Spontaneous intracerebral hemorrhage is a collection of blood located in the brain tissue that originates from the non-traumatic breakage of a blood vessel. It represents 10% to 15% of all strokes and is associated with the greatest morbidity and mortality. The main risk factor is hypertension, but it has other causes, of note among which is amyloid angiopathy in subjects who are older as well as the use of anticoagulants. The clinical manifestations depend on the location and volume of the hemorrhage. The diagnosis is based on the medical record, a neurological examination, and performing a neuroimaging test.

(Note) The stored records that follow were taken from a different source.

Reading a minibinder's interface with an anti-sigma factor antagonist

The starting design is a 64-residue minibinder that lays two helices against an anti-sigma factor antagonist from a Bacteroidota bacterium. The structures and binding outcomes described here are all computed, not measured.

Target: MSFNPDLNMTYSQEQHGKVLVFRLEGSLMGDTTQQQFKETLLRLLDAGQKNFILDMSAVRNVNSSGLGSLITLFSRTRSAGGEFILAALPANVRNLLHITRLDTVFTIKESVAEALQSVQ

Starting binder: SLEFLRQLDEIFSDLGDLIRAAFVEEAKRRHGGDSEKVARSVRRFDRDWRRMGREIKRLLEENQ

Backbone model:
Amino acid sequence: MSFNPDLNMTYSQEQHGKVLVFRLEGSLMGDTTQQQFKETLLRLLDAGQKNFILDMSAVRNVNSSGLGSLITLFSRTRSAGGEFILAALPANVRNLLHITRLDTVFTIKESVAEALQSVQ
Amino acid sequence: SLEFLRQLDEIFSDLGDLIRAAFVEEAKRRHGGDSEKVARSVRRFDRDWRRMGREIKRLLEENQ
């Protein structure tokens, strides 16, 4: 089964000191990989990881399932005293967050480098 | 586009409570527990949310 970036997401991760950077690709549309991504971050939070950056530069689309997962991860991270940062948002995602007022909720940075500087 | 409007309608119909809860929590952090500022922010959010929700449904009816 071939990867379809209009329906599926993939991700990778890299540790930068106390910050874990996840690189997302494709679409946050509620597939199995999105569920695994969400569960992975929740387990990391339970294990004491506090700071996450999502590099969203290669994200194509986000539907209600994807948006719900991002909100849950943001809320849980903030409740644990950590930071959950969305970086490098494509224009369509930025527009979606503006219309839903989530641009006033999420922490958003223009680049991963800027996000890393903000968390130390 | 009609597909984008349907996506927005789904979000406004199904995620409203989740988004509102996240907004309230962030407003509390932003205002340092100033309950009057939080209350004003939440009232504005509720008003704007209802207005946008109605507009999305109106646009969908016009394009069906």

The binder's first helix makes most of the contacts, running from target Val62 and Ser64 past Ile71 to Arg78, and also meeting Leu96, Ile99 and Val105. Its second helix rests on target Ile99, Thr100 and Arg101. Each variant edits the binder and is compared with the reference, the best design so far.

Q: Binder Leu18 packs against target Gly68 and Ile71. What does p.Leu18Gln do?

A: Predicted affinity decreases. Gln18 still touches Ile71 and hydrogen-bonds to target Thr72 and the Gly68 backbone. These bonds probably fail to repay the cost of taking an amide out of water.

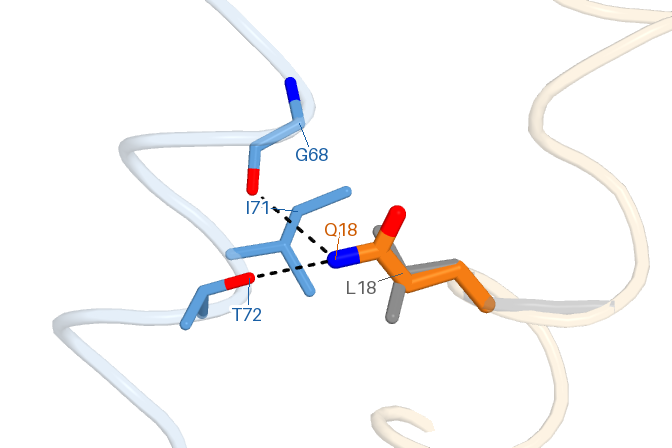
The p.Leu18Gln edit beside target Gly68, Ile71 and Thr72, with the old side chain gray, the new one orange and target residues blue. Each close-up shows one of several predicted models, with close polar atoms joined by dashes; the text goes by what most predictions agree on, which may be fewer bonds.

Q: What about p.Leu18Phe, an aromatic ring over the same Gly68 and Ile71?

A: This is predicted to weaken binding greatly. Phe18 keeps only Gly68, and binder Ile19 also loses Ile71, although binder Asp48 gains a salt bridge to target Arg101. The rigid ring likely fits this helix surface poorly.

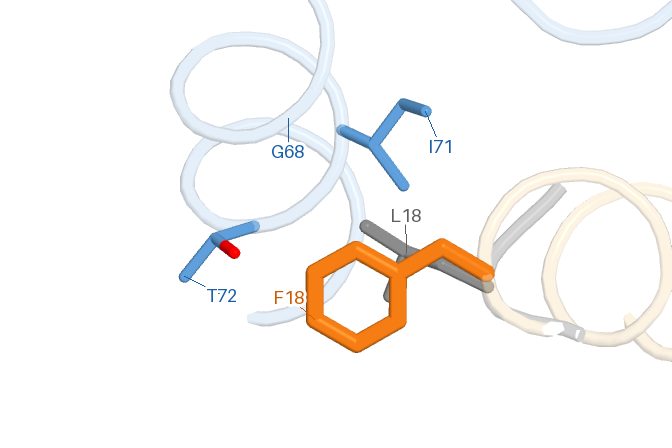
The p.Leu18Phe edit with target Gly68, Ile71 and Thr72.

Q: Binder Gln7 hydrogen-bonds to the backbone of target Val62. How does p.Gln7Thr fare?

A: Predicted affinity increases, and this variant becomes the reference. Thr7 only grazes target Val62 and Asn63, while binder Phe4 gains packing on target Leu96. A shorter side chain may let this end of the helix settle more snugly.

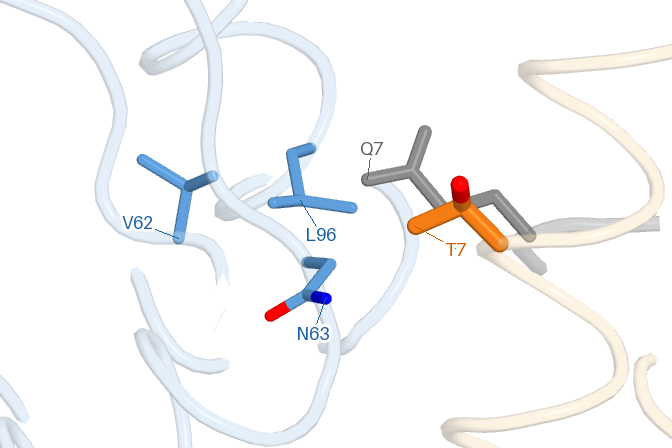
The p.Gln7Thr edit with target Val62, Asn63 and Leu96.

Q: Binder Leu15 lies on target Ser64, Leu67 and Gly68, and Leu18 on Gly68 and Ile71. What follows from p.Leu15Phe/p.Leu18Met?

Treatment includes general management in the stroke unit, adequate blood pressure control, and the reversion of anticoagulation in patients who receive anticoagulant treatment. The indication of surgical treatment is exceptional and reserved for very specific cases.Subarachnoid hemorrhage is the extravasation of blood in the subarachnoid space and it represents up to 5% of strokes. The most frequent cause is rupture of an aneurysm and the mortality rate is as high as 40% of cases. Like in cerebral hemorrhage, the diagnosis is based on a clinical evaluation and neuroimaging. Treatment includes general support measures and, fundamentally, ruling out aneurysm to avoid rebleeding, which makes the prognosis significantly more severe. The treatment of choice, whenever the approach is possible, is endovascular versus surgery and aneurysm clipping. Other complications are the development of vasospasm and secondary cerebral ischemia, hydrocephalus, or epileptic seizures.